Atlanta Falcons have benefitted from a model that in the Premier League would rarely work out (Getty)

“A strong coach will land grab and the ownership need to be strong enough about what their philosophy and aims are, to resist that,” Forde says. He cites Bayern Munich. ”A club of 25 players, 55 games [a season]. They tell their new managers: ‘This is us. We work the way we do.” It is a state of independent thinking that Manchester City aspired for after the Italian Roberto Mancini effectively set up a state within a state at the Etihad, insisting on bringing in a phalanx of his own staff. City spoke of a new “holistic” approach to running their business after Mancini left. They are still struggling to do that. Pep Guardiola’s arrival has coincided with a number of English ancillary staff leaving.

“What blows up eventually, in my mind, is the word trust,” McKay said this week, in the process of explaining why Forde had been so invaluable. “It’s the idea that somehow you begin to think that somebody else has a different agenda; that they’re not looking out for the same thing. And I think in many instances that comes from a lack of communication, and it winds up going to trust—and personnel winds up going to one side of the hall, coaching ends up on the other side of the hall, and it’s all bad … because then decisions are made for all the wrong reasons.”

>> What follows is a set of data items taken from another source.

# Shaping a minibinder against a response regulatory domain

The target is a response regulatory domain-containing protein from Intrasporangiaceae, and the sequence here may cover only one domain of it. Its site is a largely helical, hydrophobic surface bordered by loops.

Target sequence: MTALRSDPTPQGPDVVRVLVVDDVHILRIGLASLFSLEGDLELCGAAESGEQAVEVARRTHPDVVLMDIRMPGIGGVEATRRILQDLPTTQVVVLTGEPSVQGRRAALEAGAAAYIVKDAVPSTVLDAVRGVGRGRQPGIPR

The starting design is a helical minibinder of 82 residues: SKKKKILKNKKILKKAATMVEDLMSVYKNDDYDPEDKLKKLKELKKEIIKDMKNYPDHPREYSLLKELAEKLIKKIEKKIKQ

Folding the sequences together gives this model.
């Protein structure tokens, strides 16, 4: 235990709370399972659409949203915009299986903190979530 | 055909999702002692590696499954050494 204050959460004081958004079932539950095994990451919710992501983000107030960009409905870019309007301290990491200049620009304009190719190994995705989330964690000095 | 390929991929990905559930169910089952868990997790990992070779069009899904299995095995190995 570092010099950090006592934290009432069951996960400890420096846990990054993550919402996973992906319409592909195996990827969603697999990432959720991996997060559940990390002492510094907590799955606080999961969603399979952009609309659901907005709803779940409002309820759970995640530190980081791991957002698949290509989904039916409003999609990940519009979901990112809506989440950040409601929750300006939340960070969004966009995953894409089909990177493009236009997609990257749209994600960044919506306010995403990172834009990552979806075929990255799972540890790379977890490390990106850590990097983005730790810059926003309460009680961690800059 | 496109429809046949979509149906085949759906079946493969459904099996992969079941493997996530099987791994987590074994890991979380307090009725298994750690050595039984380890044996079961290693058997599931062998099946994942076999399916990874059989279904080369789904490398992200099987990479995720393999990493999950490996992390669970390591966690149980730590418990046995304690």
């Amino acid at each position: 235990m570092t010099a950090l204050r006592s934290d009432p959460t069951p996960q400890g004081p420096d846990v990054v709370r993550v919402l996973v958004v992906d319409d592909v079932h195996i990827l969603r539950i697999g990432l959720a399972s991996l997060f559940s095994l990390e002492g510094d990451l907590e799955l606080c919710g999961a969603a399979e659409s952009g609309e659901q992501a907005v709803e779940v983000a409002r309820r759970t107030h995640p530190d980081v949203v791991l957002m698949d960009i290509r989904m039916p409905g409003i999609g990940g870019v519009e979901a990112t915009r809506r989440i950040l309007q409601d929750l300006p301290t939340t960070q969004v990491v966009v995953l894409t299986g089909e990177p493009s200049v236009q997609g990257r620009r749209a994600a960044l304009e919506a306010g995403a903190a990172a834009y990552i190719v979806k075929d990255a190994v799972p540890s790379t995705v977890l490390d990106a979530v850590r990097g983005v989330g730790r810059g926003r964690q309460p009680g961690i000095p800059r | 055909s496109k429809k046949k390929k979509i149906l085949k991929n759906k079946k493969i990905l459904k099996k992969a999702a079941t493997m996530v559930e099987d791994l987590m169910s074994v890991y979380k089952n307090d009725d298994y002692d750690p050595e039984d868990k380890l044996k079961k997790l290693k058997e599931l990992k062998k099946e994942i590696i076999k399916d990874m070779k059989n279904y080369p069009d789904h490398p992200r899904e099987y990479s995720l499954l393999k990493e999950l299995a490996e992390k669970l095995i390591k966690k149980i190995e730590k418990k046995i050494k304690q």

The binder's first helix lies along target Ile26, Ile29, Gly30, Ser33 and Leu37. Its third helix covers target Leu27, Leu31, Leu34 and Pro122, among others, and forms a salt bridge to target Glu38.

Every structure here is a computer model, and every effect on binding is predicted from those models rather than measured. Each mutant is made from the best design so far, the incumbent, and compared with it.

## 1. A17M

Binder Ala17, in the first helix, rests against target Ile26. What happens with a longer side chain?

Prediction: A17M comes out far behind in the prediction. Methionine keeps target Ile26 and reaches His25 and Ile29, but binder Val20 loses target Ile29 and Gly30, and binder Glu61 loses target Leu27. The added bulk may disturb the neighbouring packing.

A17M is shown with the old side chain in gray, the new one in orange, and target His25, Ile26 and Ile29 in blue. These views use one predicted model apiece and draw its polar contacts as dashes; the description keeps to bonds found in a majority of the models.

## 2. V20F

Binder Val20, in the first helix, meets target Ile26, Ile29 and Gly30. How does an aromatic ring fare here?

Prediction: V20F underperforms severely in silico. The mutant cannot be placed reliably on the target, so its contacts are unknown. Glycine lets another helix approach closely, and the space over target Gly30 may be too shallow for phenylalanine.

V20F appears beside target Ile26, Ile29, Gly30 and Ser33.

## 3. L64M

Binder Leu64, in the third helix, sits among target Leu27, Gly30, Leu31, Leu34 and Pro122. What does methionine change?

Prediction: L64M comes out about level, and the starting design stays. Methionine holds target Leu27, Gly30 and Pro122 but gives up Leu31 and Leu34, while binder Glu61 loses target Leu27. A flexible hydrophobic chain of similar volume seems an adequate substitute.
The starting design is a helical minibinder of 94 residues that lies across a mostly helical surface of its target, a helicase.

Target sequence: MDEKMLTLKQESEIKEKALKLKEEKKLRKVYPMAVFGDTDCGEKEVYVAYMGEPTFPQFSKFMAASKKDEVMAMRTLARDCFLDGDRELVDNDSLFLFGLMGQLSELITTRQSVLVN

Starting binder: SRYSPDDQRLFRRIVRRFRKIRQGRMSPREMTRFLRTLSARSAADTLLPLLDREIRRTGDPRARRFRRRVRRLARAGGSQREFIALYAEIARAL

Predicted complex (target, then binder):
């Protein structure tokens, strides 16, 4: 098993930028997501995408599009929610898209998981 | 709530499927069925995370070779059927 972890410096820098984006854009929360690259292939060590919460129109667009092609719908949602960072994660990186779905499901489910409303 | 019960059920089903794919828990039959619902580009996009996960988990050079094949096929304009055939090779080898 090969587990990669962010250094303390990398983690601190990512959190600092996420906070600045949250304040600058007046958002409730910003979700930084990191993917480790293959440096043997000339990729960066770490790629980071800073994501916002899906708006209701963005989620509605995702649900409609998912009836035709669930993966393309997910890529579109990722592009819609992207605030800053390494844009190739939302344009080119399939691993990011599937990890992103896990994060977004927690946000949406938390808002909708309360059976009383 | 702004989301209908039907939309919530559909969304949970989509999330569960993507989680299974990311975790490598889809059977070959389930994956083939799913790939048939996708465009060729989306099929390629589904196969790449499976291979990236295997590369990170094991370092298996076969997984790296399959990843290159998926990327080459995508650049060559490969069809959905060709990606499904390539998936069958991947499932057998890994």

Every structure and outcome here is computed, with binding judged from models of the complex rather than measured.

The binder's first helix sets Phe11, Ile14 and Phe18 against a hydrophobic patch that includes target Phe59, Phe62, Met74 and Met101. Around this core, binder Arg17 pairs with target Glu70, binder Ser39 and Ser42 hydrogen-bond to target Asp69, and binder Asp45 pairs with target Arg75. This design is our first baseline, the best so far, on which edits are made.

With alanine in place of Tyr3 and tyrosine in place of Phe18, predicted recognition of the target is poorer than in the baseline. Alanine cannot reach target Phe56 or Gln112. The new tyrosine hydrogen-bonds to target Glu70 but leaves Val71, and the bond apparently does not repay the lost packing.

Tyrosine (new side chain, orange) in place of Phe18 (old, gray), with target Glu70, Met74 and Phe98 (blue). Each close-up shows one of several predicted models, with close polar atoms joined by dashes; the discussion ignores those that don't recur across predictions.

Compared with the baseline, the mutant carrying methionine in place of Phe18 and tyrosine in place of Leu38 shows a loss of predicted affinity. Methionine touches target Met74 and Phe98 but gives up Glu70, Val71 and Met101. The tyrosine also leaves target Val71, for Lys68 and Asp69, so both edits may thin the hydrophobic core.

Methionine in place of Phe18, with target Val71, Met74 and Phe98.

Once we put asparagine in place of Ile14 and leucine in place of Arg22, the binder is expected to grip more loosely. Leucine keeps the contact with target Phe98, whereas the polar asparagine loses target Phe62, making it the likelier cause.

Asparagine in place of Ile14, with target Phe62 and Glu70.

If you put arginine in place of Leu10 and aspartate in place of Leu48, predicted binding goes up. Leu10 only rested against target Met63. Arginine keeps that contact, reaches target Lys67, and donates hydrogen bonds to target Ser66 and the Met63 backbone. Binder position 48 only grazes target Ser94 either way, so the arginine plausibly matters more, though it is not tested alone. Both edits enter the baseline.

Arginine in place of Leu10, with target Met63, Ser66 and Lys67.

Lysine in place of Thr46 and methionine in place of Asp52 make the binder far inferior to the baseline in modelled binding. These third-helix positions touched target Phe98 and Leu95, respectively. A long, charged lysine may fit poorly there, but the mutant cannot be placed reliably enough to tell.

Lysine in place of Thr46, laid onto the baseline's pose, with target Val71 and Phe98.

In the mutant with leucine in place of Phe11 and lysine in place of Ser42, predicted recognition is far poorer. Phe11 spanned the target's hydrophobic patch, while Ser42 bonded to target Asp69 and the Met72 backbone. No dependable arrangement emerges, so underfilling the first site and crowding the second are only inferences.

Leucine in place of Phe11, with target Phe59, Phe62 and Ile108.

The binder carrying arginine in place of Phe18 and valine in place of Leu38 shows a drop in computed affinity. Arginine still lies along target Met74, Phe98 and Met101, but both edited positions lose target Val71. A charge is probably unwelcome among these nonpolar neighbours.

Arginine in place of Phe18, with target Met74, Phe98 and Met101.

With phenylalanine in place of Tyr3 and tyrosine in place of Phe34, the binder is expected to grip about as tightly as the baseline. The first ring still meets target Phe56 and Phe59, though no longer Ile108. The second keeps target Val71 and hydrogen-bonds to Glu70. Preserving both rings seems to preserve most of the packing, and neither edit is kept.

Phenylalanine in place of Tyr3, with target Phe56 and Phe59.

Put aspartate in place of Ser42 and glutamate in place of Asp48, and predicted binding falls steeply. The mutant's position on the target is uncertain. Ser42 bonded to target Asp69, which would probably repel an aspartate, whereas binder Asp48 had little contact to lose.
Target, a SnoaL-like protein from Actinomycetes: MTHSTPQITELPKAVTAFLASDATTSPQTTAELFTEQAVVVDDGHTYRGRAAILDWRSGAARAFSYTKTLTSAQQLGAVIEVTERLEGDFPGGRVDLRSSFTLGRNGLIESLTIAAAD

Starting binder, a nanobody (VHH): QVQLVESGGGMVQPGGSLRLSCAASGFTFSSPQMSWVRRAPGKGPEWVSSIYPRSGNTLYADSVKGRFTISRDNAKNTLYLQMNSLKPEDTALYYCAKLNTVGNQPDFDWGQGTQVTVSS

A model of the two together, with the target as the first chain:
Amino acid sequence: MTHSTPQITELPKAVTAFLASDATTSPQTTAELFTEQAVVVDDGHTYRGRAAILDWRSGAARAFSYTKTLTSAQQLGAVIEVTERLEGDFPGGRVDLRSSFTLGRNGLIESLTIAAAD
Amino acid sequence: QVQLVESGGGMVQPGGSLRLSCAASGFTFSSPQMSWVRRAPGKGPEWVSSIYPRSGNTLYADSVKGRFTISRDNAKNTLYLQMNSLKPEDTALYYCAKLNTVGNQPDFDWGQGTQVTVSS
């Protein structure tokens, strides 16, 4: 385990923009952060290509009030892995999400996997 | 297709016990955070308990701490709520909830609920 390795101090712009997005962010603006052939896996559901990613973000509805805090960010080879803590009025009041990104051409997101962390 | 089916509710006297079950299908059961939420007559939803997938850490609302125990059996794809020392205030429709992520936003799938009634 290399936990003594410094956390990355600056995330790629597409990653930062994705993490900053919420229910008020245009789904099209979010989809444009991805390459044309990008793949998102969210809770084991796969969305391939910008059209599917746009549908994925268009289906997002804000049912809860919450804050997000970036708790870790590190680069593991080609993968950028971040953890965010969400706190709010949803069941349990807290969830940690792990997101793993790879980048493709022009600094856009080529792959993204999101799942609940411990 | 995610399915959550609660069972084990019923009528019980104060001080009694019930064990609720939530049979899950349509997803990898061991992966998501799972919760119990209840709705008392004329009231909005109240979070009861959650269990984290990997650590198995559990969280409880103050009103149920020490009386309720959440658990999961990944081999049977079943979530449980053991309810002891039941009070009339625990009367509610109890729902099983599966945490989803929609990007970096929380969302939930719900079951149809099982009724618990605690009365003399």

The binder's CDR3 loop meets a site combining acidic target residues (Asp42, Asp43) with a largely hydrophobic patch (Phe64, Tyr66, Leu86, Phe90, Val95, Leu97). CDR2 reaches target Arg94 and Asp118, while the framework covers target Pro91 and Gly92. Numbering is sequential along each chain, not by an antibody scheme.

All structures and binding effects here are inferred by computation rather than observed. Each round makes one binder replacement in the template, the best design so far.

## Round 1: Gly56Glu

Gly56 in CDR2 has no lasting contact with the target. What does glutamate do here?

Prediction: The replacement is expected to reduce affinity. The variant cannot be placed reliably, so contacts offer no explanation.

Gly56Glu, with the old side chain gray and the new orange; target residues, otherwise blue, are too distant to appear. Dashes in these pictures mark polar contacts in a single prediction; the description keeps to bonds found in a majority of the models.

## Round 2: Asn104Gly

Removing big egos from players has helped turn the Falcons around, insists Mike Forde (Getty)

Forde’s work in the Premier League transfer market has also fascinated the Americans. The potential risks attached to buying players in that division is far higher, with multiple nationalities and language and higher asset values. US sport, with its salary caps and principally American market for players, presents fewer surprises. The Americans want help with how they can extract better competitive advantage, and secure marginal gain, in how they spend on players.

Mike Forde, former Chelsea sporting director and current Sportsology CEO, talks with Carlo Ancelotti

The decreasing shelf life of the American sports coach makes the changes Forde helps supervise a more frequent challenge. The average NFL and NBA coach will last 3.2 years. The average tenure of the Premier League manager is 1.8 years, which suggest that the division’s own owners might want to investigate the process, too. English sport tends to think it knows best, though as Forde’s own departure from Chelsea in 2013 only went to show. Jose Mourinho returned as the new manager and within a week the director of football operations became surplus to requirement.